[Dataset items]
========================

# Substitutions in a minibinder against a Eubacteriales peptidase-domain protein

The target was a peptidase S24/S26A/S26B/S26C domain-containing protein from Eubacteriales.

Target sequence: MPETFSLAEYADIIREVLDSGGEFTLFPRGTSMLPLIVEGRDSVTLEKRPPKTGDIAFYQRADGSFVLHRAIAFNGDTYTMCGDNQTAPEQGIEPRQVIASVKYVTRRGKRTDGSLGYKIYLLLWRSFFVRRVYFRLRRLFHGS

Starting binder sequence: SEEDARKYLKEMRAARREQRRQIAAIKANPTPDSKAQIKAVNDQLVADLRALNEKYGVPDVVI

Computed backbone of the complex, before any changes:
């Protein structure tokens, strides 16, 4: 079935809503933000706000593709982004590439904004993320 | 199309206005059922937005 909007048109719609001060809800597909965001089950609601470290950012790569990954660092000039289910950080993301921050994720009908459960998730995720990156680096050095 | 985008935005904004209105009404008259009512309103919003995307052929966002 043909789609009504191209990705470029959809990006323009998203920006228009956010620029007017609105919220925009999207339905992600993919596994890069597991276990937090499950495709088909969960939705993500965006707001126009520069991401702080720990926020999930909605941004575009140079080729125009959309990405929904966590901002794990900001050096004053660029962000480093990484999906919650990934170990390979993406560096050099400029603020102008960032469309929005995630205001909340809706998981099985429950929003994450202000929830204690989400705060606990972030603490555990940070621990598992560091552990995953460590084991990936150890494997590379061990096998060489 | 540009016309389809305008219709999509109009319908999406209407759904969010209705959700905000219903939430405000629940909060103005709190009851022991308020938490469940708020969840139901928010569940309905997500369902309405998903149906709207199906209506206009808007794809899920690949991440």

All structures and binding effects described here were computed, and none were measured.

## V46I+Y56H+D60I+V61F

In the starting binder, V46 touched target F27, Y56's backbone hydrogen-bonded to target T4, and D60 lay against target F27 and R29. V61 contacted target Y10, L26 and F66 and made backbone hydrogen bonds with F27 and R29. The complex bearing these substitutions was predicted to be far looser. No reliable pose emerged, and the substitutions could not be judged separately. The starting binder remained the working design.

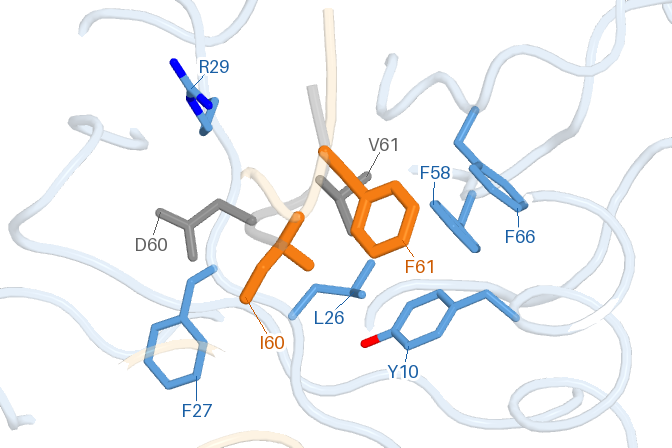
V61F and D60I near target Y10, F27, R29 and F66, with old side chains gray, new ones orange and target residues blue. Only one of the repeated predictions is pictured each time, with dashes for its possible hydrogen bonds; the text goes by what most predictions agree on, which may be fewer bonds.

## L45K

========================

How to complete this task: Return each line in the records that holds the string "peptidase".

Response to this exercise:
# Substitutions in a minibinder against a Eubacteriales peptidase-domain protein
The target was a peptidase S24/S26A/S26B/S26C domain-containing protein from Eubacteriales.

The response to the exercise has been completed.